» **PROBLEM TO SOLVE**
Wherever the word "surface" occurs in the lines below, copy the whole line.

Records from a dataset:
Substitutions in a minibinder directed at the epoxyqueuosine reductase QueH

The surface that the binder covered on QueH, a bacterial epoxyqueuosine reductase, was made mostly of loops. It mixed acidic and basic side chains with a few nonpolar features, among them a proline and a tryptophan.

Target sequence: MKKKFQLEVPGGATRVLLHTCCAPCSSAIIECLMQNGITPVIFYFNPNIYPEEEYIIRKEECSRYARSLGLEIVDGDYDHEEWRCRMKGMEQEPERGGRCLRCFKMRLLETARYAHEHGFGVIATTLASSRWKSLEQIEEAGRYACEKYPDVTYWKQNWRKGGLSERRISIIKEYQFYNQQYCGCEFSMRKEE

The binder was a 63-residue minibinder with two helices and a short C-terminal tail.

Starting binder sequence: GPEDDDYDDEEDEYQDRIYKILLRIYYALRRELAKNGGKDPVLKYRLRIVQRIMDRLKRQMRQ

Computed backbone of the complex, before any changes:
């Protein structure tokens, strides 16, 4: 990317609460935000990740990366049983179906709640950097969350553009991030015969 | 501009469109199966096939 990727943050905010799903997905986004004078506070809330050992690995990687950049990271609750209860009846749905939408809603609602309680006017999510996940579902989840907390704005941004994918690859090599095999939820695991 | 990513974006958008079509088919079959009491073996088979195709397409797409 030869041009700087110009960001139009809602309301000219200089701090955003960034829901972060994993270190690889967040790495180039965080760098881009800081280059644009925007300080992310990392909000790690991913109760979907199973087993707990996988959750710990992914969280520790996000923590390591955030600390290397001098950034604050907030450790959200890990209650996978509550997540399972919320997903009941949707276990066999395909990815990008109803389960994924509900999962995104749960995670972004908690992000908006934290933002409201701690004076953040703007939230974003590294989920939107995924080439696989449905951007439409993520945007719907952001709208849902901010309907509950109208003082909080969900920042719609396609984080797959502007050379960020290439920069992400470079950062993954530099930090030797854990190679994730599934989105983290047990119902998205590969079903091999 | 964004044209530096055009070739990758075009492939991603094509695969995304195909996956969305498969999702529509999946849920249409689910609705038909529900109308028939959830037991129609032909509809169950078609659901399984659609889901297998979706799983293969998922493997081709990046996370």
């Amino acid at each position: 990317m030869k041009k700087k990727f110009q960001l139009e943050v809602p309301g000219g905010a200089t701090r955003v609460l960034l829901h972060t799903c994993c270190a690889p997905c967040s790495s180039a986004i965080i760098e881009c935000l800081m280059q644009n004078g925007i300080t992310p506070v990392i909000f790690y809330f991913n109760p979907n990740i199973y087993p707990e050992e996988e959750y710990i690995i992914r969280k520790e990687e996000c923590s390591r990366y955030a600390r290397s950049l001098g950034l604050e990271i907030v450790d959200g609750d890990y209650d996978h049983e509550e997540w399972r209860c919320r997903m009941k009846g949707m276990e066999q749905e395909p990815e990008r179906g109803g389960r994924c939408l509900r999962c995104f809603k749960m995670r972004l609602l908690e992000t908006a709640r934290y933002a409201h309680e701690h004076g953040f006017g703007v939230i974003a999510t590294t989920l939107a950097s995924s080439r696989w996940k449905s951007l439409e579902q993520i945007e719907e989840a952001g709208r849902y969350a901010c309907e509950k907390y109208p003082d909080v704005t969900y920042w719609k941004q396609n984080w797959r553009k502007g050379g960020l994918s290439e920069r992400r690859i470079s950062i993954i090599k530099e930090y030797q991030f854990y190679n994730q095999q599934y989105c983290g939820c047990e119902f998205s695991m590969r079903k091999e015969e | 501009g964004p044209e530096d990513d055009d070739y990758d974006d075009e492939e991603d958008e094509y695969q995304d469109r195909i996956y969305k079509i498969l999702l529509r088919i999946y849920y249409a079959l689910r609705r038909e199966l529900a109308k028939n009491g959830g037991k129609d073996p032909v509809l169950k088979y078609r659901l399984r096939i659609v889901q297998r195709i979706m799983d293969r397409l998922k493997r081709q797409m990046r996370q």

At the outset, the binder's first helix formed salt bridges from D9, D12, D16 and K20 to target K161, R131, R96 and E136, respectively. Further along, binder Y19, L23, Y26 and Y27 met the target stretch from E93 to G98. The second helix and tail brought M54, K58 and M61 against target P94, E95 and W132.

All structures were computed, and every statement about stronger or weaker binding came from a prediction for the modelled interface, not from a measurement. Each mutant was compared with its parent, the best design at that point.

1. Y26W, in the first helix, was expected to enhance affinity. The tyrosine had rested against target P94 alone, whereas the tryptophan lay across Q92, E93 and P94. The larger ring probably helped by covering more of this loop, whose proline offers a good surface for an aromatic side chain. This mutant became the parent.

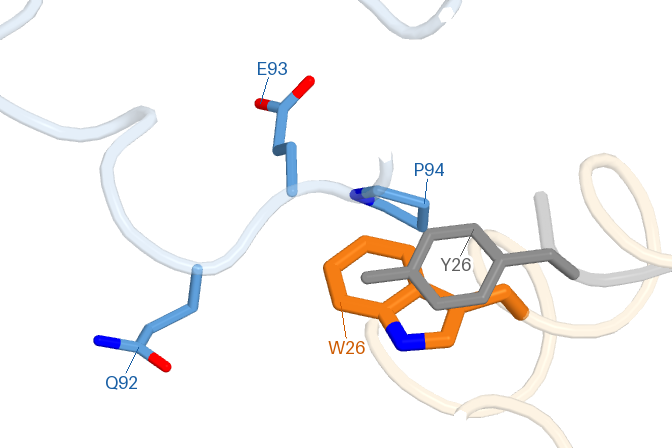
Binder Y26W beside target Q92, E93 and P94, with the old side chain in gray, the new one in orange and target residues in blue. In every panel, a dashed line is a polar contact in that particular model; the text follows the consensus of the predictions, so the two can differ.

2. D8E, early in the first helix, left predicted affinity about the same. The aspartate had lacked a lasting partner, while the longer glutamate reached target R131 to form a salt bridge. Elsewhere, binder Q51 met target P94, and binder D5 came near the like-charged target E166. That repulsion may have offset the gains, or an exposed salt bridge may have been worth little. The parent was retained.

» **TASK RESULT**
The surface that the binder covered on QueH, a bacterial epoxyqueuosine reductase, was made mostly of loops. It mixed acidic and basic side chains with a few nonpolar features, among them a proline and a tryptophan.
1. Y26W, in the first helix, was expected to enhance affinity. The tyrosine had rested against target P94 alone, whereas the tryptophan lay across Q92, E93 and P94. The larger ring probably helped by covering more of this loop, whose proline offers a good surface for an aromatic side chain. This mutant became the parent.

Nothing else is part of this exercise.